Another form of intangible private property recognized by many governments is intellectual property. If a person writes a novel, for instance, she has certain rights regarding other people’s ability to reproduce, quote from, or make that novel into a movie. When someone buys a physical copy of the novel, they do not own the ideas and words that appear on the page; the author and publisher do.
Recent Trends
One controversial form of government restriction of property rights in the United States is eminent domain. Eminent domain is the doctrine allowing the government to seize an individual’s private property for public use. The government must pay a fair price for the property, but the individual does not have the option to maintain ownership. The construction of highways, for instance, has often necessitated that the government seize land through which the roadway passes.
Beginning in 1954, however, the definition of “public use” was expanded as a result of the Supreme Court’s ruling in the case Berman v. Parker. In this case, the Supreme Court upheld the District of Columbia’s attempt to demolish a neighborhood consisting of some blighted (neglected or abandoned) and some nonblighted homes, for the purpose of letting someone else build a shopping center on the site. “Public use” was interpreted to include the public benefit that would arise from eliminating blighted properties, even though the property was being taken from private individuals and given to other private individuals.
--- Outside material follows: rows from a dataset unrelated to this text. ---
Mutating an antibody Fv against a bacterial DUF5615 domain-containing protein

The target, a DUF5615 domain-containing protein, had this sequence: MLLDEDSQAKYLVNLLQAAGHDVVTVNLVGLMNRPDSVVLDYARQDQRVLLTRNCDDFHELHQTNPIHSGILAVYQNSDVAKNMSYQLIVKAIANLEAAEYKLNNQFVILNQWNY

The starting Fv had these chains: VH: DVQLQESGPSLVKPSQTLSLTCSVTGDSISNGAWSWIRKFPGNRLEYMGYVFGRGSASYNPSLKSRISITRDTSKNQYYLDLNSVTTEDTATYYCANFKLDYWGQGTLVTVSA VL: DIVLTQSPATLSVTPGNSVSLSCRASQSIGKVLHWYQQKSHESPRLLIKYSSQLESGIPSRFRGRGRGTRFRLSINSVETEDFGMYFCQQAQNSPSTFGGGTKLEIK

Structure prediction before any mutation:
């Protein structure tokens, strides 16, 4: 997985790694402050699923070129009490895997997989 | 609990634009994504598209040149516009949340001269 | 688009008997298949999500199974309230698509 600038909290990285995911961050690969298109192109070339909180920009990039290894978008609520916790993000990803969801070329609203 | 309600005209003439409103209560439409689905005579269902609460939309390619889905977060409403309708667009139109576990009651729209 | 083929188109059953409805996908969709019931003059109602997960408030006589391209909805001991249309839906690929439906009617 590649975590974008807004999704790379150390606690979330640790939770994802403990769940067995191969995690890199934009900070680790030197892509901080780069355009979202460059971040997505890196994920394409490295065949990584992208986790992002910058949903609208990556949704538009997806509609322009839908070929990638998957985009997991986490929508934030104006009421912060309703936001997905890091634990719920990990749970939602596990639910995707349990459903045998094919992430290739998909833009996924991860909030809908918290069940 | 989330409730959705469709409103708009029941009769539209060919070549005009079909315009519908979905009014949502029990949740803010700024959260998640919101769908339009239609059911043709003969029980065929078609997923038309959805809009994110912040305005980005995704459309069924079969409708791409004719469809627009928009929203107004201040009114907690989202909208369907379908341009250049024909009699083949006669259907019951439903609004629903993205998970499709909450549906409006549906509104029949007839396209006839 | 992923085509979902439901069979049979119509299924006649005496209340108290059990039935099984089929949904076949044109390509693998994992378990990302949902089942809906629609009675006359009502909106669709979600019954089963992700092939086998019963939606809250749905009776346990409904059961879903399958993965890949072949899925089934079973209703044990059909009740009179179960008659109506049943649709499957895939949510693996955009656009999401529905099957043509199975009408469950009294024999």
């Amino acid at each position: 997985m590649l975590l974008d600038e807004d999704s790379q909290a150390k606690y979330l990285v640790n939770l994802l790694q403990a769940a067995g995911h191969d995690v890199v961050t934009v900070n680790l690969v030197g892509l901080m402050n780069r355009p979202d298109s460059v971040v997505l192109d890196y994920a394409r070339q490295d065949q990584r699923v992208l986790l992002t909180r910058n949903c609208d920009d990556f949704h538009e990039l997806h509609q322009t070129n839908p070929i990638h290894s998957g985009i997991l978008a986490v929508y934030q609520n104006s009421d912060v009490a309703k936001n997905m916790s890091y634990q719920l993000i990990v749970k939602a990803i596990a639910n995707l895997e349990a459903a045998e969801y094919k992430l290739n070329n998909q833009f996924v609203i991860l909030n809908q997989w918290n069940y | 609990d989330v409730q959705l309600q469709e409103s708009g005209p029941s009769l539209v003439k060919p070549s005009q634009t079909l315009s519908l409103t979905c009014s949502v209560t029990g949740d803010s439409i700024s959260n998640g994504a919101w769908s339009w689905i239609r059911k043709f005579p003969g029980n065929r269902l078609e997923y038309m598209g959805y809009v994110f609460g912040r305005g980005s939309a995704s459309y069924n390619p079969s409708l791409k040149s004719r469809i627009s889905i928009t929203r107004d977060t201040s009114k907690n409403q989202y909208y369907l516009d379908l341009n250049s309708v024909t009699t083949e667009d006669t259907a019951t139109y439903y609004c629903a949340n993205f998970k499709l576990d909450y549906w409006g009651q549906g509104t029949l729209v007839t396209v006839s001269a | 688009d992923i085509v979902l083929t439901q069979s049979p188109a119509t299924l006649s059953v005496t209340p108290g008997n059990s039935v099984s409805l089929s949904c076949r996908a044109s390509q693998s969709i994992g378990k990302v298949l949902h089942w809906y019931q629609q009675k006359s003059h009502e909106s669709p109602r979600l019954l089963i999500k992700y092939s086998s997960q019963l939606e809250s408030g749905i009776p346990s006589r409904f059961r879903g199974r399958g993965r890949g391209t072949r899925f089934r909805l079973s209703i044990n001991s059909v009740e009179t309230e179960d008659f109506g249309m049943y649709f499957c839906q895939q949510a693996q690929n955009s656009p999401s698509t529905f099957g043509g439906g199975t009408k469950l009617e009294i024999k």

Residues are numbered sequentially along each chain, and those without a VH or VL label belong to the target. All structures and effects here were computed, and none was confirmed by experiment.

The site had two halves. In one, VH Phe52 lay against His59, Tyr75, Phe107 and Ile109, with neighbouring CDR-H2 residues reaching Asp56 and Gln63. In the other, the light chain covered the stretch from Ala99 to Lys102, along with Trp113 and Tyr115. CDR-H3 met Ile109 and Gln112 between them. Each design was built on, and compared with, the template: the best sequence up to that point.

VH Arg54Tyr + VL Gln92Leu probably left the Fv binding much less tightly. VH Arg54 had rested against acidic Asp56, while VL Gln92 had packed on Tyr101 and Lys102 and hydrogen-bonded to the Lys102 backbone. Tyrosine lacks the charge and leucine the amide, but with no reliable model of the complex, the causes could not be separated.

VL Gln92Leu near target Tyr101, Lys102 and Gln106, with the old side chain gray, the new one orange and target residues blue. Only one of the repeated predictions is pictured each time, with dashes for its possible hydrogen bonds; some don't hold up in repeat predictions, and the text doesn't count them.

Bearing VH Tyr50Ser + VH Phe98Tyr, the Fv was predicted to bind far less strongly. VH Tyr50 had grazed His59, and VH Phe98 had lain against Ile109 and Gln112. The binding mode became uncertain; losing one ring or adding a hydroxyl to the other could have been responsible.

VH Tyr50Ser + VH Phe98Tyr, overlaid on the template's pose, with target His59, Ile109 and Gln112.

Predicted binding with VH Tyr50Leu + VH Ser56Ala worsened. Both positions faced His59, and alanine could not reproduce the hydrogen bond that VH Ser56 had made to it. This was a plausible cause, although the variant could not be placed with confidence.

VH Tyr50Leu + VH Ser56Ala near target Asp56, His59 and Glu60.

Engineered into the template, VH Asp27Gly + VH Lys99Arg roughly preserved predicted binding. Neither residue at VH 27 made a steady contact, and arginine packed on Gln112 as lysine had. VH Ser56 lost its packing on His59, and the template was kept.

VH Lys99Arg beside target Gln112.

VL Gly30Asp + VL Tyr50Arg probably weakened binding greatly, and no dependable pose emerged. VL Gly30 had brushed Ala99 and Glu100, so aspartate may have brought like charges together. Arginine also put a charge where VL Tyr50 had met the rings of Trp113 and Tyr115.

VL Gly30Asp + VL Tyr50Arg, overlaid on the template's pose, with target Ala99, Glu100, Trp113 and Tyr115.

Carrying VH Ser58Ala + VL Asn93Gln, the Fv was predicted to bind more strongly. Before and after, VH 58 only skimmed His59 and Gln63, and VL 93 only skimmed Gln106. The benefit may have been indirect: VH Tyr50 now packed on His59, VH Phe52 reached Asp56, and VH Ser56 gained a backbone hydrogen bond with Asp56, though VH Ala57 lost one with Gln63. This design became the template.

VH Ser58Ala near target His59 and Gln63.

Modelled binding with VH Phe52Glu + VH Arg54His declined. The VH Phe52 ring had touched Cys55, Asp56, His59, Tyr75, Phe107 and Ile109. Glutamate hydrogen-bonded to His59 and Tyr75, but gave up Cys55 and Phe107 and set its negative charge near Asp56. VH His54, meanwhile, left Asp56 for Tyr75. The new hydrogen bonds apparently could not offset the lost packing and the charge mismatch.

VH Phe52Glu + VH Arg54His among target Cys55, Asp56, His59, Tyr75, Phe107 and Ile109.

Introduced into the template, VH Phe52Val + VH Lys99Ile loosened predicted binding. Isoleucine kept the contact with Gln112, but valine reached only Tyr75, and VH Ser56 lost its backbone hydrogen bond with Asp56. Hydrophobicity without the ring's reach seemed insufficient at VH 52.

Since that time the U.S. courts have consistently allowed for a further broadening of the definition of public use. In New London, Connecticut, the owners of 115 properties were forced to sell their land and homes to the local government so that a complex consisting of a hotel and conference center, a state park, and new residences could be built. The city claimed that the economic growth that would be generated by the project outweighed the individuals’ property rights, but 15 of the owners refused to sell, and 9 eventually took their legal concerns to the Supreme Court. In 2005 the Supreme Court ruled in Kelo v. City of New London that the government could seize land for the purposes of promoting economic development even if property was not blighted.
This case sparked increasing public awareness of the possible abuses of eminent domain. Critics of the decision felt that it empowered wealthy real estate developers at the expense of private citizens and especially the poor. Many states, in response to such concerns, moved to pass legislation limiting the use of eminent-domain powers.